**The problem:** Find the string "rests" in the material. Copy every line that has it.
-- Input for this task follows --
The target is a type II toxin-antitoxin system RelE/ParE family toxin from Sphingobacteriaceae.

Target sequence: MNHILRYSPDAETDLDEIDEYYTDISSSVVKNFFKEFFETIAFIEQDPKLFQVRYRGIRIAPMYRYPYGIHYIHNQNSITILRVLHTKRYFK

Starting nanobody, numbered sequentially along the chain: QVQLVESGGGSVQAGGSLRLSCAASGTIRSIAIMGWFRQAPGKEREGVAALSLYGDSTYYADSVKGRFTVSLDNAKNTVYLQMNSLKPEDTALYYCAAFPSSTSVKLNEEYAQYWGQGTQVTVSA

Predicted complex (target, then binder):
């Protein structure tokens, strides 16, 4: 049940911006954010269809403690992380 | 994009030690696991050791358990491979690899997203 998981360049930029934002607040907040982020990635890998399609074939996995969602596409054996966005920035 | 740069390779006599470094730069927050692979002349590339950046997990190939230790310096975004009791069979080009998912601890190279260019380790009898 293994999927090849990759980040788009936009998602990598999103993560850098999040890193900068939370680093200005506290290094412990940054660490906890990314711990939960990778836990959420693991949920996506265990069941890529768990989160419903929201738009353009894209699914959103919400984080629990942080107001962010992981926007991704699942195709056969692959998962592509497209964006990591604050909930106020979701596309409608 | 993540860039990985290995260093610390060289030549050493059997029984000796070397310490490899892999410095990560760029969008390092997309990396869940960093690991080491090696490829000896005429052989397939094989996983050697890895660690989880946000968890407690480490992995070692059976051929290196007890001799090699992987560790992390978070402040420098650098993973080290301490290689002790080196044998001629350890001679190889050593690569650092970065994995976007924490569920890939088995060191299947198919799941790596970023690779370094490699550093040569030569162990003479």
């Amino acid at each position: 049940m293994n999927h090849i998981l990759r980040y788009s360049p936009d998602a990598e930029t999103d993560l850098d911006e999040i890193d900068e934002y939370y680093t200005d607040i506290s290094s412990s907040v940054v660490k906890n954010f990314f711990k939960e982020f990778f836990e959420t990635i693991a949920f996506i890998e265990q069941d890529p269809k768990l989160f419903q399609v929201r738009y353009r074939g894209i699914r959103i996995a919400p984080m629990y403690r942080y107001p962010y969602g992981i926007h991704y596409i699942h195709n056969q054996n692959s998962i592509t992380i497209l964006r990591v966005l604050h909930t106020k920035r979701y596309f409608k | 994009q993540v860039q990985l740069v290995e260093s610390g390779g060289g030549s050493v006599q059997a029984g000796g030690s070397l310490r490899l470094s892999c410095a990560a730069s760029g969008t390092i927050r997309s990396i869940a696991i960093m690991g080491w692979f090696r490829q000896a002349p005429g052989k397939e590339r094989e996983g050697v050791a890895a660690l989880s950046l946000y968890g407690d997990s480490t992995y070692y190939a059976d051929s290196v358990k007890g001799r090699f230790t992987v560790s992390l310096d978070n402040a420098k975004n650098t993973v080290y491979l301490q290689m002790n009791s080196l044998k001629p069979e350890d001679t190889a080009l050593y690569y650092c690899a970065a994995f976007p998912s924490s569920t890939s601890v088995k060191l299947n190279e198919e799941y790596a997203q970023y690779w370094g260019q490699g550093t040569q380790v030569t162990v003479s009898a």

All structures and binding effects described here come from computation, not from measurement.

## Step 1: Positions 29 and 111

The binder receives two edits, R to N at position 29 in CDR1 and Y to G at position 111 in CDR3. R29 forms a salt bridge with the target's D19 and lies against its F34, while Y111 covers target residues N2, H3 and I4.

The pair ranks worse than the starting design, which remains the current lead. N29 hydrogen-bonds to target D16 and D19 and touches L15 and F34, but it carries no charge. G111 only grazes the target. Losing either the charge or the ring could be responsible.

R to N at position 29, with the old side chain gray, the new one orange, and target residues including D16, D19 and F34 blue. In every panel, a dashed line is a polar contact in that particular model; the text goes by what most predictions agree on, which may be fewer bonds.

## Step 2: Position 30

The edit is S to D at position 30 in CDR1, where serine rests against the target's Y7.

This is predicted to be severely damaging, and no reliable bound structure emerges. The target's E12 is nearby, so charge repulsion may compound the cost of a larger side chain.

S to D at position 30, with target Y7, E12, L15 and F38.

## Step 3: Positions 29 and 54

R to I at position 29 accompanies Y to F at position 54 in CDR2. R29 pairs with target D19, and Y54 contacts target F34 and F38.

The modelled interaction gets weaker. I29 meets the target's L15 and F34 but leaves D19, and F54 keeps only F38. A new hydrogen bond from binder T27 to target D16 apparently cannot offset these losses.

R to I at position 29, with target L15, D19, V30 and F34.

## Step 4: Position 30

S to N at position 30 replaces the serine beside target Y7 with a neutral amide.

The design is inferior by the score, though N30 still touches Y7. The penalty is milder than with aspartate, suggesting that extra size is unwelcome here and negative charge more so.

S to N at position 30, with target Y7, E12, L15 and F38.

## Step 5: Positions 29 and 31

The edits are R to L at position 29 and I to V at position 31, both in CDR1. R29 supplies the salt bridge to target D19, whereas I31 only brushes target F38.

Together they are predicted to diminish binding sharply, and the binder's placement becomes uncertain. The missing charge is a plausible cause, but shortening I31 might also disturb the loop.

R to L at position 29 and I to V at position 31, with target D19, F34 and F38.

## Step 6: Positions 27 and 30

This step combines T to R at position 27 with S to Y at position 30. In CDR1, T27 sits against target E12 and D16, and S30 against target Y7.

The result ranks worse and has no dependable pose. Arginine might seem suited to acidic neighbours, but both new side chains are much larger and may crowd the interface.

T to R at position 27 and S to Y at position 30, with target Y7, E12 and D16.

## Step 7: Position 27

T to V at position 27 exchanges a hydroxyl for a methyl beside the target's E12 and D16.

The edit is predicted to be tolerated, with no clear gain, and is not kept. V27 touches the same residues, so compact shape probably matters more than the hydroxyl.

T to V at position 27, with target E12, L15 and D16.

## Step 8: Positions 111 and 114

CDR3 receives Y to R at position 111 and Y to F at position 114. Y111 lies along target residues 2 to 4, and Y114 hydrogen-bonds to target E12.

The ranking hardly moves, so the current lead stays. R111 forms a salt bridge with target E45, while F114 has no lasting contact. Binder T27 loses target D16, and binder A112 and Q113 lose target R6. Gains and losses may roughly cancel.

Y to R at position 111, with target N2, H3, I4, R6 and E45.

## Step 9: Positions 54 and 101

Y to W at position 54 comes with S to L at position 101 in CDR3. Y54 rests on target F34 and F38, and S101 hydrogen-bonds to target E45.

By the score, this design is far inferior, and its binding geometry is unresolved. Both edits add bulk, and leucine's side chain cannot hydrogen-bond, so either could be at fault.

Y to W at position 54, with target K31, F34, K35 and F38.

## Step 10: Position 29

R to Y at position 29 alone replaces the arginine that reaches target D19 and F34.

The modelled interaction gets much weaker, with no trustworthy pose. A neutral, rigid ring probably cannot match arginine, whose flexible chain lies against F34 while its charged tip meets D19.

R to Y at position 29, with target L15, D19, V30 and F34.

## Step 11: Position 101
-- Input for this task concluded --
**Response box:**
The edit is S to D at position 30 in CDR1, where serine rests against the target's Y7.
Y to W at position 54 comes with S to L at position 101 in CDR3. Y54 rests on target F34 and F38, and S101 hydrogen-bonds to target E45.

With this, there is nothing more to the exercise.